DATA EXCERPTS:
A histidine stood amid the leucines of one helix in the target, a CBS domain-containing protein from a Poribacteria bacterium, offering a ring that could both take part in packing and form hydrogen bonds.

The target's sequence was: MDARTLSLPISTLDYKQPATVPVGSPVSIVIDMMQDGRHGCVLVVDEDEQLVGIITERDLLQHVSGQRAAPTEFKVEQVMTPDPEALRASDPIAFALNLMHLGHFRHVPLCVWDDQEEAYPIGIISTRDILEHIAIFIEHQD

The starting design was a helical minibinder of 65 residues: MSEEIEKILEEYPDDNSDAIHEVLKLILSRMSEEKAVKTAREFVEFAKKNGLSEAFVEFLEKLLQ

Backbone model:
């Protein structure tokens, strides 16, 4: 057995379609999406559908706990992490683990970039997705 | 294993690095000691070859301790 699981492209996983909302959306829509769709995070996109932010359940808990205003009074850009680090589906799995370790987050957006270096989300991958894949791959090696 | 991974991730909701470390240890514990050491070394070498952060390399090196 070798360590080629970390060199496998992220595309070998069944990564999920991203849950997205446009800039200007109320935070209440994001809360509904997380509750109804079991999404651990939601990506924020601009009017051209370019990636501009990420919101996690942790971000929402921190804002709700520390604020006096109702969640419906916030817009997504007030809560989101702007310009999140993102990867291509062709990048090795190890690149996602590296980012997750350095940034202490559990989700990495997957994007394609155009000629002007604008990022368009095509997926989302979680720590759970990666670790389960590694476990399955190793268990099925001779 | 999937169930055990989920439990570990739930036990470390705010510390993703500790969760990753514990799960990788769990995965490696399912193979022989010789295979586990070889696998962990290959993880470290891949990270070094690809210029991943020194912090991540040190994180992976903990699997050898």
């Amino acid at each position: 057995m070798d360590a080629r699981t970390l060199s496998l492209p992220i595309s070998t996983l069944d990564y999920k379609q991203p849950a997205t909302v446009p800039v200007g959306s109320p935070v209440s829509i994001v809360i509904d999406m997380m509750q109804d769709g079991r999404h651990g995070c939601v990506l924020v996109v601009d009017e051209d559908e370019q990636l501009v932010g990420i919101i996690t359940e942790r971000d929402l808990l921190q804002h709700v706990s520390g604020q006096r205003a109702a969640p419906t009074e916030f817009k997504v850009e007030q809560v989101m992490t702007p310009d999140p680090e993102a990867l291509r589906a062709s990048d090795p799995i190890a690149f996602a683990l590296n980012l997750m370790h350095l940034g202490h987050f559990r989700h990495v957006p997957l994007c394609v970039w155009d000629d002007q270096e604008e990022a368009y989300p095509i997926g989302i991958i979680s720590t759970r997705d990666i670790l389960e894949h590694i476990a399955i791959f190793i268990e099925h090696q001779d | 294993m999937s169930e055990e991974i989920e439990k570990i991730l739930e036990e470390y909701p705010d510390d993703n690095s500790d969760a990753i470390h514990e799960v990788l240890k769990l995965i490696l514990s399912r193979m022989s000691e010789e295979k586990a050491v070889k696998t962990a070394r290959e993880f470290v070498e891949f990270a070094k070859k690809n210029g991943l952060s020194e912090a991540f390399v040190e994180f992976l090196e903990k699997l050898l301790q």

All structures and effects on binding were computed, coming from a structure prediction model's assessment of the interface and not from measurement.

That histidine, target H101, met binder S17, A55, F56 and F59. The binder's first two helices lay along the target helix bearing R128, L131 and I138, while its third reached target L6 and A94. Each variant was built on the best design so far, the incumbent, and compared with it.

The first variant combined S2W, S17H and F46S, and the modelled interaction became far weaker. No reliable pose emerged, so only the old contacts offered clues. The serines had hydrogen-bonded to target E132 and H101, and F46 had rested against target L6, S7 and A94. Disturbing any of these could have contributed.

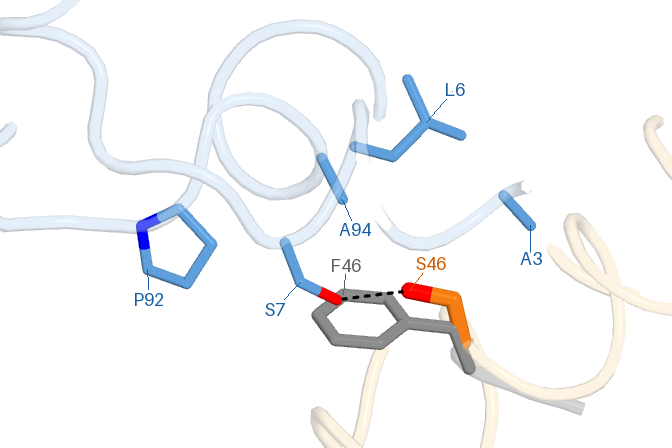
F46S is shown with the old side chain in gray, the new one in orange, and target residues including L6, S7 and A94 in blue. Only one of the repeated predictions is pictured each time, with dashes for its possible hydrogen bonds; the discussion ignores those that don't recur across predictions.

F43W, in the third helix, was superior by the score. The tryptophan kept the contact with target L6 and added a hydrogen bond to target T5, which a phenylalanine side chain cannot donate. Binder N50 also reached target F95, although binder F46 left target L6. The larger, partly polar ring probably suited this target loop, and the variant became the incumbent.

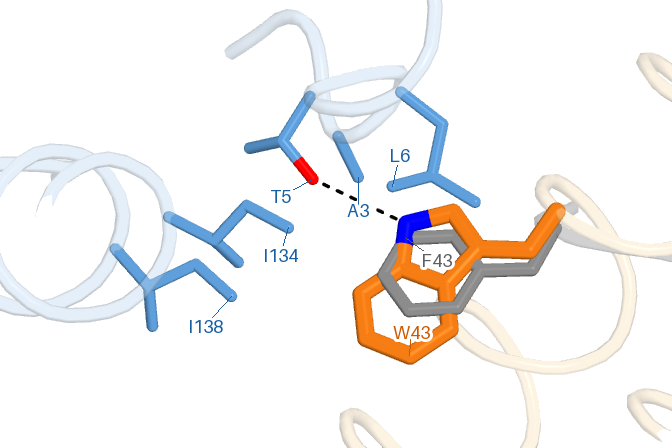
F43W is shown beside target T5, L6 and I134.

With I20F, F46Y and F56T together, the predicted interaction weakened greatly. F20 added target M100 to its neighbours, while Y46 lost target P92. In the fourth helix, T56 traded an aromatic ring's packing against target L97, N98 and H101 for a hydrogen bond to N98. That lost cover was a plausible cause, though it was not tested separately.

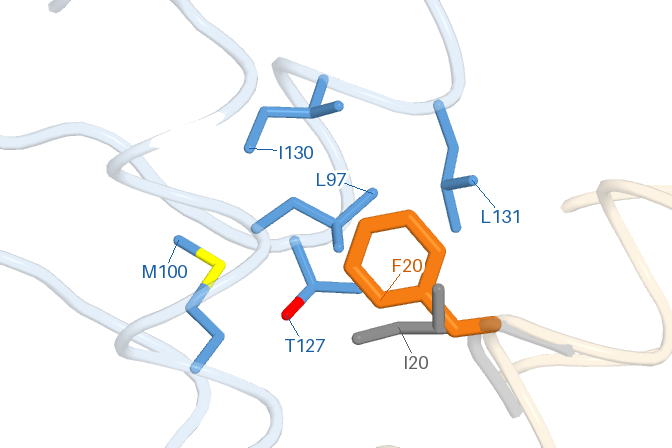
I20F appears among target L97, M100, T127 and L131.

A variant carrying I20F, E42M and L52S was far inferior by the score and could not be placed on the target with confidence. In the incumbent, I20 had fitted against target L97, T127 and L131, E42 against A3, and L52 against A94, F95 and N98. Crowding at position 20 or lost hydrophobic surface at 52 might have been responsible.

PROBLEM DETAILS:
What you return should be only the lines from the line with "F43W is shown beside target T5, L6 and I134." through the last line of the listing above, exactly, both ends included, pictures excluded.

SOLUTION FOR THIS EXERCISE:
F43W is shown beside target T5, L6 and I134.

With I20F, F46Y and F56T together, the predicted interaction weakened greatly. F20 added target M100 to its neighbours, while Y46 lost target P92. In the fourth helix, T56 traded an aromatic ring's packing against target L97, N98 and H101 for a hydrogen bond to N98. That lost cover was a plausible cause, though it was not tested separately.

I20F appears among target L97, M100, T127 and L131.

A variant carrying I20F, E42M and L52S was far inferior by the score and could not be placed on the target with confidence. In the incumbent, I20 had fitted against target L97, T127 and L131, E42 against A3, and L52 against A94, F95 and N98. Crowding at position 20 or lost hydrophobic surface at 52 might have been responsible.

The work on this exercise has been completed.